# Entries shown
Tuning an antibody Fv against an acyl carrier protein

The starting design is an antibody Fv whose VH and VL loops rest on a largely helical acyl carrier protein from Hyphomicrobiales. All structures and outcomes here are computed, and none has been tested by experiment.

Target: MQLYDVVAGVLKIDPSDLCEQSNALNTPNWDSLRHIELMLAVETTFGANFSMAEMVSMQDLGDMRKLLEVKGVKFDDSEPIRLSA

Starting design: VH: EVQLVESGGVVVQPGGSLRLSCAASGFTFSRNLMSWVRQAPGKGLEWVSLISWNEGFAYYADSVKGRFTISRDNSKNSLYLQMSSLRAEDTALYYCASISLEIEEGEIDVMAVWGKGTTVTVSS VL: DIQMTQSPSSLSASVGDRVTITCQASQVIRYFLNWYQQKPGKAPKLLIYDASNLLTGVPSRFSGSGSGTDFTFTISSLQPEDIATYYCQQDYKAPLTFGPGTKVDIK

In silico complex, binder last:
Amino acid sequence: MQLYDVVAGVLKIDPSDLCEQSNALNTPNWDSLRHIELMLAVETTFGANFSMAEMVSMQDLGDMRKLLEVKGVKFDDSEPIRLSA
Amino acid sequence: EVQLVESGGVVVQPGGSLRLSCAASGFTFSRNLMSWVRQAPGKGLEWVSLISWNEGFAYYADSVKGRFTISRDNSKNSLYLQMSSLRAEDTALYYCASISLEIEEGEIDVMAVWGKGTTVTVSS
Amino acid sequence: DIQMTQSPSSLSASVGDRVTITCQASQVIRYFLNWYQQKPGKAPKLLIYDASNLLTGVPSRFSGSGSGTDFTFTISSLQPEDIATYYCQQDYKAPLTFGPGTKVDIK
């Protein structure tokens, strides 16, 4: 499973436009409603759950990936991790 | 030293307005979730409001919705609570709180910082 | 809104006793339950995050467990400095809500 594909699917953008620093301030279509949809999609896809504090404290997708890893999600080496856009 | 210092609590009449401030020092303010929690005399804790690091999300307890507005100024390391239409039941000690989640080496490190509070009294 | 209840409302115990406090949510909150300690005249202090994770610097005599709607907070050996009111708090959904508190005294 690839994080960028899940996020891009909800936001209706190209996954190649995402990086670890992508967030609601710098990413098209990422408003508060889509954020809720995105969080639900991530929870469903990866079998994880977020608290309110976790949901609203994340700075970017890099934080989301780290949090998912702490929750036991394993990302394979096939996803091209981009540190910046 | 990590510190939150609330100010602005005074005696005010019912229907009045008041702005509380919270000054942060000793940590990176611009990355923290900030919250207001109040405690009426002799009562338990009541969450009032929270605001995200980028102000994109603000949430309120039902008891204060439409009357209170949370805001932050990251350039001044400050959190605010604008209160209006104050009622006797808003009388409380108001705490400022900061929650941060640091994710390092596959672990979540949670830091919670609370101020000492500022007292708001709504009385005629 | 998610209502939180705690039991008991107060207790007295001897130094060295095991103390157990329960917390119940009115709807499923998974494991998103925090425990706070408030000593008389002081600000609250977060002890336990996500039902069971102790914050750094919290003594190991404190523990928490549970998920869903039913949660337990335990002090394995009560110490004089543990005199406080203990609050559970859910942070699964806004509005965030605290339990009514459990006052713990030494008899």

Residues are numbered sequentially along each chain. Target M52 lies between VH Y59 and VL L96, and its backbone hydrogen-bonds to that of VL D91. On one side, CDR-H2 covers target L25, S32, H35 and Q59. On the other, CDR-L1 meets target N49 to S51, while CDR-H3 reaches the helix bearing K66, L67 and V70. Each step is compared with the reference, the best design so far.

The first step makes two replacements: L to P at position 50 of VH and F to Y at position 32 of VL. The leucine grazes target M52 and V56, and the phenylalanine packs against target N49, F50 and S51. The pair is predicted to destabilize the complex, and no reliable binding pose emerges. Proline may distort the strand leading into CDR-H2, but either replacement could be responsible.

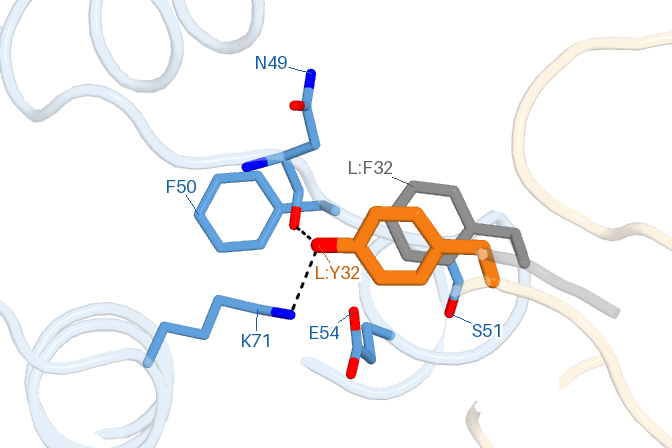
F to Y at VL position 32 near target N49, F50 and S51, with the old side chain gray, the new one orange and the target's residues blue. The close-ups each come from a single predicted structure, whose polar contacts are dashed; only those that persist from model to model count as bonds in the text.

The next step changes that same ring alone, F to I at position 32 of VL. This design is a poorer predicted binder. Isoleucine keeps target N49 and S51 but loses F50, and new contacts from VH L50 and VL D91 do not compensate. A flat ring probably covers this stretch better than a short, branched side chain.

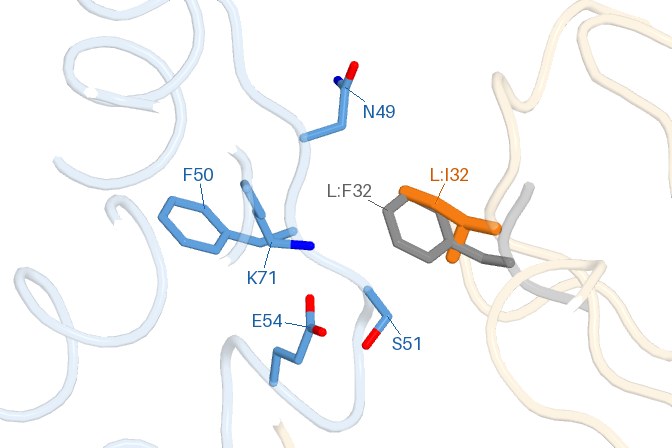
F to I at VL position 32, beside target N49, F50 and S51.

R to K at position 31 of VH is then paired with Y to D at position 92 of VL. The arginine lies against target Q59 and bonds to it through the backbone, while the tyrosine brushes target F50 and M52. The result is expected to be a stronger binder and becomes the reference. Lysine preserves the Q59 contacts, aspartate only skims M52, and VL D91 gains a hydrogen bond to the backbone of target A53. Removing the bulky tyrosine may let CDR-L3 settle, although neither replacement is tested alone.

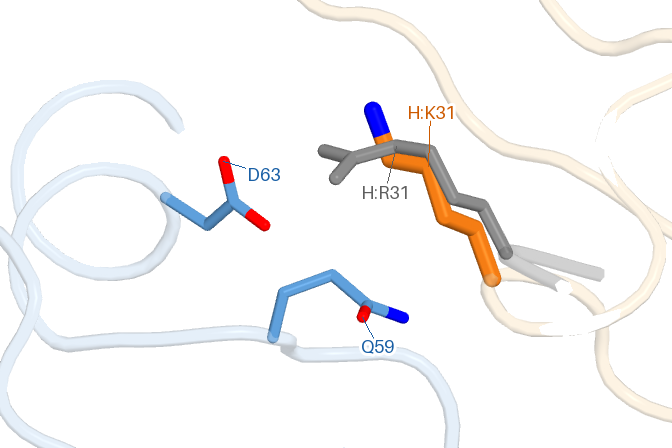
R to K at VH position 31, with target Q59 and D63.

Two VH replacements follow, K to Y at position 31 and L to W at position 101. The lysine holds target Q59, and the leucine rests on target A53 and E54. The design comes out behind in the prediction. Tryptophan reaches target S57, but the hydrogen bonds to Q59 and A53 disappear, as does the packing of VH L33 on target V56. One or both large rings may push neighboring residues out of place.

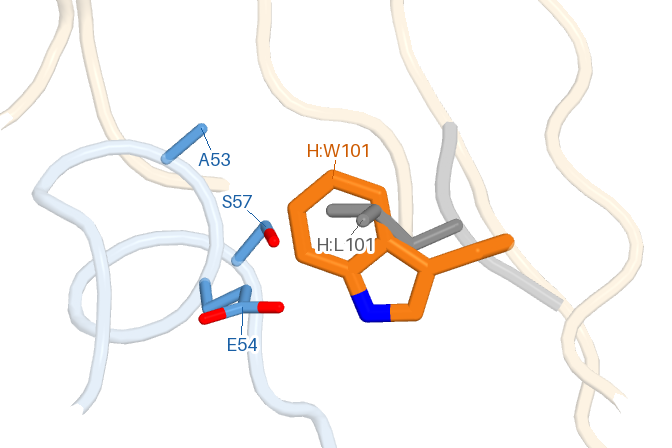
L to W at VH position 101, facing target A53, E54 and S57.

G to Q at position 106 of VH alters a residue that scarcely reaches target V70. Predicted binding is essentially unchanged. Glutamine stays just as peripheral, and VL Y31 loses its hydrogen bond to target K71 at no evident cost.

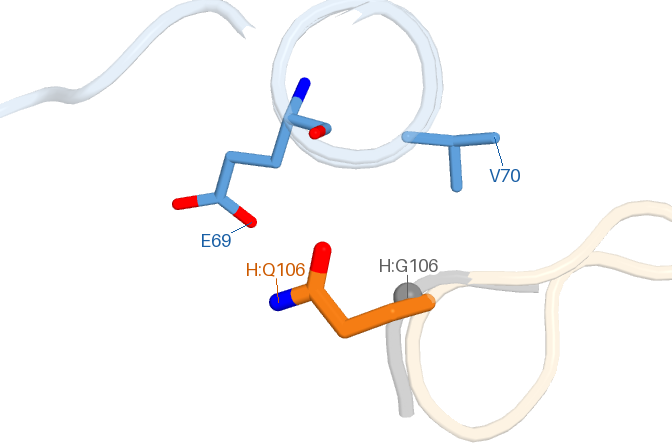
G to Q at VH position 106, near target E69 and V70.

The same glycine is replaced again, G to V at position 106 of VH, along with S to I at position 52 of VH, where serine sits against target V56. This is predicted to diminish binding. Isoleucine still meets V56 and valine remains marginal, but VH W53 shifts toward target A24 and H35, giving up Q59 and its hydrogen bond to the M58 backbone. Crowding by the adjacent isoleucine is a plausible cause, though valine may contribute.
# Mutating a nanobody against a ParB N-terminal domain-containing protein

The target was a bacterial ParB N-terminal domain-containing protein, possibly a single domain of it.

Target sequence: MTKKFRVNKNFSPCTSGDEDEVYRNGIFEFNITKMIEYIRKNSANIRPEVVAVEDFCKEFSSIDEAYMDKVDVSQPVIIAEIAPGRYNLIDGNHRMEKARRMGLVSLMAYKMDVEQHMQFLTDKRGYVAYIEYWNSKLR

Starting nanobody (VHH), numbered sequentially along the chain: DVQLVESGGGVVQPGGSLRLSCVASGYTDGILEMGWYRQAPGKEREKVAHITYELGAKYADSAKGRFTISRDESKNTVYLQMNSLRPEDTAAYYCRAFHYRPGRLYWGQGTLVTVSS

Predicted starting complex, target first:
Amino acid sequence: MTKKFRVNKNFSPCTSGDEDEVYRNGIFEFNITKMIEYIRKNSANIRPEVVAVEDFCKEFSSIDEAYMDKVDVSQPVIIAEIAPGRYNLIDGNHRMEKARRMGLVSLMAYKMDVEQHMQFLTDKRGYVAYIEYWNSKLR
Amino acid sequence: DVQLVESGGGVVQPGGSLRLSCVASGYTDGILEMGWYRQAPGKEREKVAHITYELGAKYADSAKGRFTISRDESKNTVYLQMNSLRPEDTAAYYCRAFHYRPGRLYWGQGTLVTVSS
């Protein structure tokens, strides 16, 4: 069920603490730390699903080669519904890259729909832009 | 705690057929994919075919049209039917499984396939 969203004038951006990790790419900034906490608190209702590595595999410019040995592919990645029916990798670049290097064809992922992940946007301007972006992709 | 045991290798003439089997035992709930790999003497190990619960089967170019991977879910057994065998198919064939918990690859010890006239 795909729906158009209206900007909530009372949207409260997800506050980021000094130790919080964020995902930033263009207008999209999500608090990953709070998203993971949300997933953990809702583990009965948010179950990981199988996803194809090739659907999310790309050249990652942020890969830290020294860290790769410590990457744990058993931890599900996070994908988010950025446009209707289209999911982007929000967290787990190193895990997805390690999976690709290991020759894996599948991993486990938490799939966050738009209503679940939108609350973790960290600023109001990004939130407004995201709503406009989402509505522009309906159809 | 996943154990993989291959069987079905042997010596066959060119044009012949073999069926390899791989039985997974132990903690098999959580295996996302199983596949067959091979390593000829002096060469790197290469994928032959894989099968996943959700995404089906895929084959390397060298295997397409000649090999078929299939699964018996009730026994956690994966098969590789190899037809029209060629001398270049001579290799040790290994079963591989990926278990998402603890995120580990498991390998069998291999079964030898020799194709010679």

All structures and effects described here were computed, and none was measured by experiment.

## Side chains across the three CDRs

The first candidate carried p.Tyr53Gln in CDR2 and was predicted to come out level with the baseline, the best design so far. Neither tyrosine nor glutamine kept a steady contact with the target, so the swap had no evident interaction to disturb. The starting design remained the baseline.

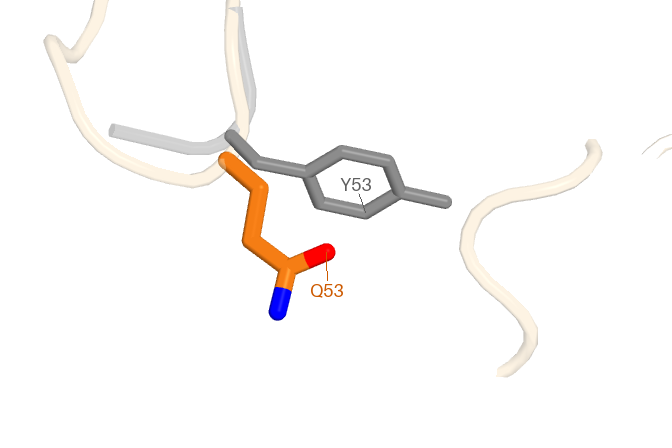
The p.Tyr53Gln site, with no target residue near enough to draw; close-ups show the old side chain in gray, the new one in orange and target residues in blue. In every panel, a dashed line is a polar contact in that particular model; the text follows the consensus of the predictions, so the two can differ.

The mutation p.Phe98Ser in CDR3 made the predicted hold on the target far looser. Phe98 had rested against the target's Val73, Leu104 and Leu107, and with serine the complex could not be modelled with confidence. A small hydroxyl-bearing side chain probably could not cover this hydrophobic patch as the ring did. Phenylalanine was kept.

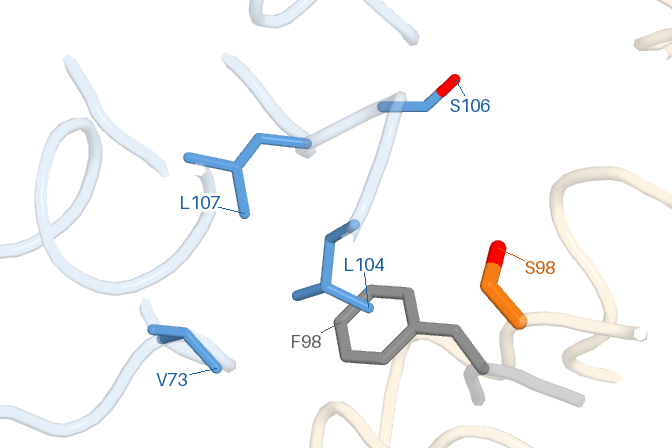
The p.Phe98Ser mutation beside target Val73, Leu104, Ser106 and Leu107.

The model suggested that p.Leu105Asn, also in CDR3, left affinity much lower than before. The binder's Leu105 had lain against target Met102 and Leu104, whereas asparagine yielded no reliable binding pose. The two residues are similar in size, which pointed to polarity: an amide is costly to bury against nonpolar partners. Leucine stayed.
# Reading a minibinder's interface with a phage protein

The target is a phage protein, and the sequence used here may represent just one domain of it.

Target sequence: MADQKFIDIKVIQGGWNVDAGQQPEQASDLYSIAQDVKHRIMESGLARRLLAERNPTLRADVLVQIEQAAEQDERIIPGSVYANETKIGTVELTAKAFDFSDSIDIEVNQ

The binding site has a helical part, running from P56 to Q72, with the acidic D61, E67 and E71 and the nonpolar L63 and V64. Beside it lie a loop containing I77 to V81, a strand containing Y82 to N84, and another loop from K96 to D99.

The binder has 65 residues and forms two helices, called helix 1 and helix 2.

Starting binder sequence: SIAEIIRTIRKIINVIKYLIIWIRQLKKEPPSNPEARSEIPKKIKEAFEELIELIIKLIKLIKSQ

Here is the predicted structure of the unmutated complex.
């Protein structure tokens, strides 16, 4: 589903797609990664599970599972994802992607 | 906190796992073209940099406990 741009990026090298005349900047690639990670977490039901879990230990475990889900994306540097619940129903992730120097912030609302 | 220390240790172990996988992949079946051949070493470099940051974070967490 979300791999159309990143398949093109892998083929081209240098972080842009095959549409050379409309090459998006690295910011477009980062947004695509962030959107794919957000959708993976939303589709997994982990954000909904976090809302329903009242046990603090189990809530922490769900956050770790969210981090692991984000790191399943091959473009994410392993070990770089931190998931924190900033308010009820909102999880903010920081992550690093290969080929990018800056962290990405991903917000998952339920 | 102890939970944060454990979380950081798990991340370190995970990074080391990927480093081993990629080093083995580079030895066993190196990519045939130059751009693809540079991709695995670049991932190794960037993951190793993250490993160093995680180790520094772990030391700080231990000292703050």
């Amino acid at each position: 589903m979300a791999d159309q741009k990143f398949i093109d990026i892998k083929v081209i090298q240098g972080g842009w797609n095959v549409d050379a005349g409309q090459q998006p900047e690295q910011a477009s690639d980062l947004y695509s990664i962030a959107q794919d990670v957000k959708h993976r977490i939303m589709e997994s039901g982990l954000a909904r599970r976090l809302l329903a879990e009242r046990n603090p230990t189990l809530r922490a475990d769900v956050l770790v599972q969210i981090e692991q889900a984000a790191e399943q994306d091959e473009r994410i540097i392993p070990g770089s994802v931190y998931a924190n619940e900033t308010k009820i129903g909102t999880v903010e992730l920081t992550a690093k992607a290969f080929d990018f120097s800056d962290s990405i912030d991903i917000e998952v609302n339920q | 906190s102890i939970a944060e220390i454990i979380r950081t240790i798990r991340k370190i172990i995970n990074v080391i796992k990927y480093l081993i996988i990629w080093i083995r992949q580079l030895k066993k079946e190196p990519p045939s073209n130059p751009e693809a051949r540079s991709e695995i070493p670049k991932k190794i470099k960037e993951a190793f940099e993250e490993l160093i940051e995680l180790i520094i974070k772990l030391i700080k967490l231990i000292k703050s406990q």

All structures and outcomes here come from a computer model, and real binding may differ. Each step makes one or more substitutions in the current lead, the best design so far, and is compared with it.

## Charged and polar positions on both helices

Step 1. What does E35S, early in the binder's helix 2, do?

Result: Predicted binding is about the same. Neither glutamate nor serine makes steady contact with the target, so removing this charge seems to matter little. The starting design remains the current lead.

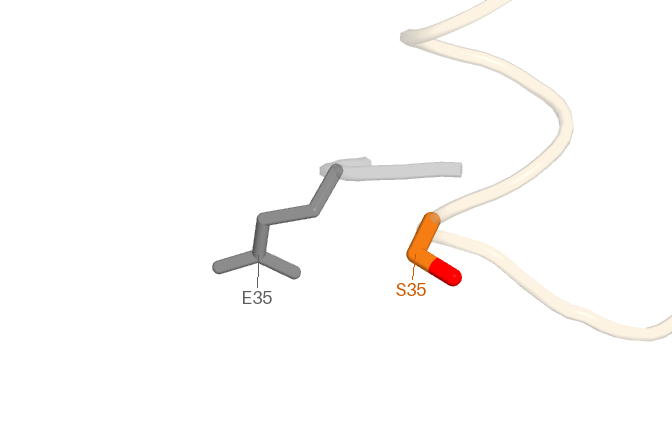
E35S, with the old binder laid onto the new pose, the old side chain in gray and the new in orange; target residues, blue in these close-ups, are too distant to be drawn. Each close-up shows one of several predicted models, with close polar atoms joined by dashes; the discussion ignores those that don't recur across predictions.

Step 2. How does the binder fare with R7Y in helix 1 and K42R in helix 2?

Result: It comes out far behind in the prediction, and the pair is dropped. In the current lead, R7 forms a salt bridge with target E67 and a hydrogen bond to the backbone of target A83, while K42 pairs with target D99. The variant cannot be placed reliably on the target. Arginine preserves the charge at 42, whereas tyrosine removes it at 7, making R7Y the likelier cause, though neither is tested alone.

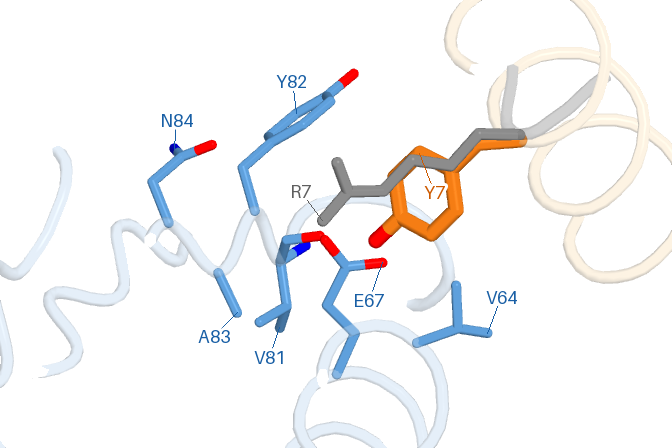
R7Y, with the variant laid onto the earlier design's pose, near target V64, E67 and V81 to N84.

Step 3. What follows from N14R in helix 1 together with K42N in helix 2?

# What is required
The lines above from the one containing "## Side chains across the three CDRs" through the one containing "The first candidate" are to be set down exactly, and no others.

# Response area
## Side chains across the three CDRs

The first candidate carried p.Tyr53Gln in CDR2 and was predicted to come out level with the baseline, the best design so far. Neither tyrosine nor glutamine kept a steady contact with the target, so the swap had no evident interaction to disturb. The starting design remained the baseline.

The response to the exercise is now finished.